- What the exercise asks: Provide an exact copy of the lines from the beginning of the records through the line that includes "The target is", and of no others.

________

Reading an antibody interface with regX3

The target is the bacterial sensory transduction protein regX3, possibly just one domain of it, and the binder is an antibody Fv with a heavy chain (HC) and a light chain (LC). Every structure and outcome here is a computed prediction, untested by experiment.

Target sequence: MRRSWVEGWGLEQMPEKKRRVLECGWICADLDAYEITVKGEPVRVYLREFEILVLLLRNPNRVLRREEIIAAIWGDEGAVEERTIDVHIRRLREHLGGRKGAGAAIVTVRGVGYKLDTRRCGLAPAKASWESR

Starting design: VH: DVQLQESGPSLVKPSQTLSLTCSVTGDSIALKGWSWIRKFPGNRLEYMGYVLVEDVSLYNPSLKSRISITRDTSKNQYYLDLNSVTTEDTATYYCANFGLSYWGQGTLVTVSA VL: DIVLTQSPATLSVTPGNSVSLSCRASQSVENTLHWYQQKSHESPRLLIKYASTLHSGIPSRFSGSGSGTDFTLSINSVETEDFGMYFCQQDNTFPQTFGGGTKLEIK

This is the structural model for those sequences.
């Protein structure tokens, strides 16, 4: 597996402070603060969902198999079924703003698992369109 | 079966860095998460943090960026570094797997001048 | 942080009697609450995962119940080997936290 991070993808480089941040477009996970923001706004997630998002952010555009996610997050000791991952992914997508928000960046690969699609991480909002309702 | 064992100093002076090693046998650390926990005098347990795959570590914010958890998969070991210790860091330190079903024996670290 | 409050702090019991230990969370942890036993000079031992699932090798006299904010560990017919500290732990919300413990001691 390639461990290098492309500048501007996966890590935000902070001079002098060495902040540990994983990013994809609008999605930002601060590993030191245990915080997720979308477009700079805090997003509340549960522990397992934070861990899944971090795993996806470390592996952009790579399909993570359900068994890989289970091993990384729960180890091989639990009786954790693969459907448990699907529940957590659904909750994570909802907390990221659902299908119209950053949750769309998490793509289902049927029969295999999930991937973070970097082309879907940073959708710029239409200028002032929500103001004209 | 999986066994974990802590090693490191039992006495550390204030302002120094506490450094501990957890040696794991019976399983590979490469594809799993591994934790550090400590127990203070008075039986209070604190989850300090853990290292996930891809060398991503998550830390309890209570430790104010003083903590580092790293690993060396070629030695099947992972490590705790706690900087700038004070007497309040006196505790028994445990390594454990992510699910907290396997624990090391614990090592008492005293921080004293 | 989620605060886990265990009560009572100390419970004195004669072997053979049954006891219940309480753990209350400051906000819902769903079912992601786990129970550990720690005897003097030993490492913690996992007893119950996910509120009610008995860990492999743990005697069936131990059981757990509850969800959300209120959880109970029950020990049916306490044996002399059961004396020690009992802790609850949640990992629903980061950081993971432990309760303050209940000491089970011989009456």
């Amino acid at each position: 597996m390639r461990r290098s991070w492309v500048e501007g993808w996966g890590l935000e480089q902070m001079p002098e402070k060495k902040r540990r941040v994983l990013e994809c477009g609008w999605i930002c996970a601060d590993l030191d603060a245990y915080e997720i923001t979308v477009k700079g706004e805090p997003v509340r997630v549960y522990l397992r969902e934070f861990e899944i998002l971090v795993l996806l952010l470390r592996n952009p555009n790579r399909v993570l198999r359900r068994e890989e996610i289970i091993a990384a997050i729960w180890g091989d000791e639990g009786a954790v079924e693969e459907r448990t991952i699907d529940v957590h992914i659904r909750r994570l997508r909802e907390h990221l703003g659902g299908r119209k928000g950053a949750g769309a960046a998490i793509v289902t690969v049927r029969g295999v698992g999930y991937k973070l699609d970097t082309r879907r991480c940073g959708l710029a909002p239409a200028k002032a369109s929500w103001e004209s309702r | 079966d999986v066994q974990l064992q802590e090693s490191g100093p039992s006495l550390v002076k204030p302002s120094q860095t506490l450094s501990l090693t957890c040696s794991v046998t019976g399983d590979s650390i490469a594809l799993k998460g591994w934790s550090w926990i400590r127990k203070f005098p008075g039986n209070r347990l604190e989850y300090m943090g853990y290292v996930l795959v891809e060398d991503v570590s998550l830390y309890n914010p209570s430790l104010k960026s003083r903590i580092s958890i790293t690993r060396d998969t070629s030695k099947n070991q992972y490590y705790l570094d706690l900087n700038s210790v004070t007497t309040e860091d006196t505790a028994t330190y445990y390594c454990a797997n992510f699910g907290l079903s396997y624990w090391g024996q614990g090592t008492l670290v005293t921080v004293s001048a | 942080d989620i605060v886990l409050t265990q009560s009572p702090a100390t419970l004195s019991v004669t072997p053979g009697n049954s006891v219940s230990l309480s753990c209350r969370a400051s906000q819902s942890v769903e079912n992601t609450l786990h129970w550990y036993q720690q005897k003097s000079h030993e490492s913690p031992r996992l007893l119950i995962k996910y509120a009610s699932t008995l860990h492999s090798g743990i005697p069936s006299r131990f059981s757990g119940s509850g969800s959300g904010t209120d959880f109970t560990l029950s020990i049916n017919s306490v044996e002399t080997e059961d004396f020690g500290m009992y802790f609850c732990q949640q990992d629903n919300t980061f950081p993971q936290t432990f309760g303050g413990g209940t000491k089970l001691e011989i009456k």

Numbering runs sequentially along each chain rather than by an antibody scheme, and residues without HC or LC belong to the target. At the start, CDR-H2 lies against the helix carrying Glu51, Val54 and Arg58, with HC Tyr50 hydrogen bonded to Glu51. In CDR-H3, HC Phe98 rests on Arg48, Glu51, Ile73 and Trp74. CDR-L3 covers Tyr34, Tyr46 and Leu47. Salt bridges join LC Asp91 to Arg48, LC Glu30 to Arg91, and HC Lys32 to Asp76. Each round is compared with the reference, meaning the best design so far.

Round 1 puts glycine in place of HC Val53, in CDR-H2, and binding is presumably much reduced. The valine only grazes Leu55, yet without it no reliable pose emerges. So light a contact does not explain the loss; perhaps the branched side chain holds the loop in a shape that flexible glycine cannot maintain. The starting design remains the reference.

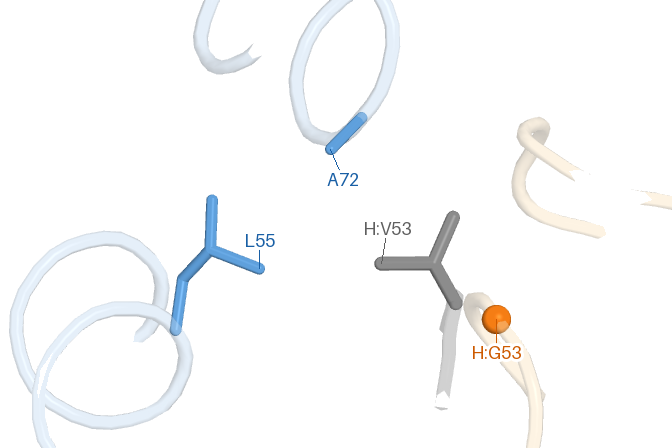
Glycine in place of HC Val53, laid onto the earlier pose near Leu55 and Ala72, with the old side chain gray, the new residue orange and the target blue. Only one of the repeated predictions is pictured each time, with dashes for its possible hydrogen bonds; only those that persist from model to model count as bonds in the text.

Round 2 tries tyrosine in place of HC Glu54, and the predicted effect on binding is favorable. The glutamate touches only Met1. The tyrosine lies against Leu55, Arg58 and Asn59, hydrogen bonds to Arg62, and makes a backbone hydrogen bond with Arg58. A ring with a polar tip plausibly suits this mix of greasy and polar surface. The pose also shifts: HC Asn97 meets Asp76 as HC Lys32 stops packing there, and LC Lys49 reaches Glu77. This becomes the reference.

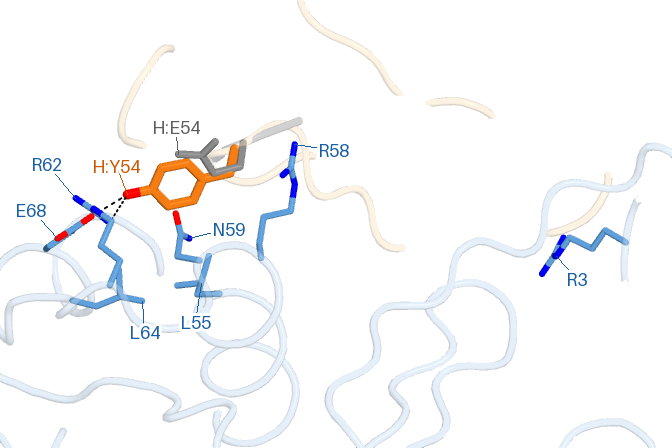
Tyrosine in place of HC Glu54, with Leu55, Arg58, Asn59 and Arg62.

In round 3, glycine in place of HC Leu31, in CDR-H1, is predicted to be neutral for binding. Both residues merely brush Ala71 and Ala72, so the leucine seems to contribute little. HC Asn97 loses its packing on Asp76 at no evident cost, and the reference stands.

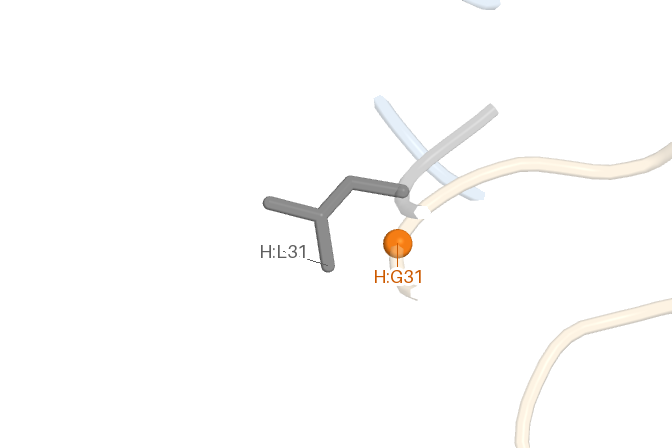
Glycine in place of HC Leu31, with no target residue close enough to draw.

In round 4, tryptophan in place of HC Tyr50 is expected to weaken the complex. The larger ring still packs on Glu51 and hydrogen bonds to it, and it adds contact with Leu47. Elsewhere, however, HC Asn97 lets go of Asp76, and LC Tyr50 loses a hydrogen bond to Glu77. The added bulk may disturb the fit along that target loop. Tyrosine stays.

________

- Result below:
Reading an antibody interface with regX3

The target is the bacterial sensory transduction protein regX3, possibly just one domain of it, and the binder is an antibody Fv with a heavy chain (HC) and a light chain (LC). Every structure and outcome here is a computed prediction, untested by experiment.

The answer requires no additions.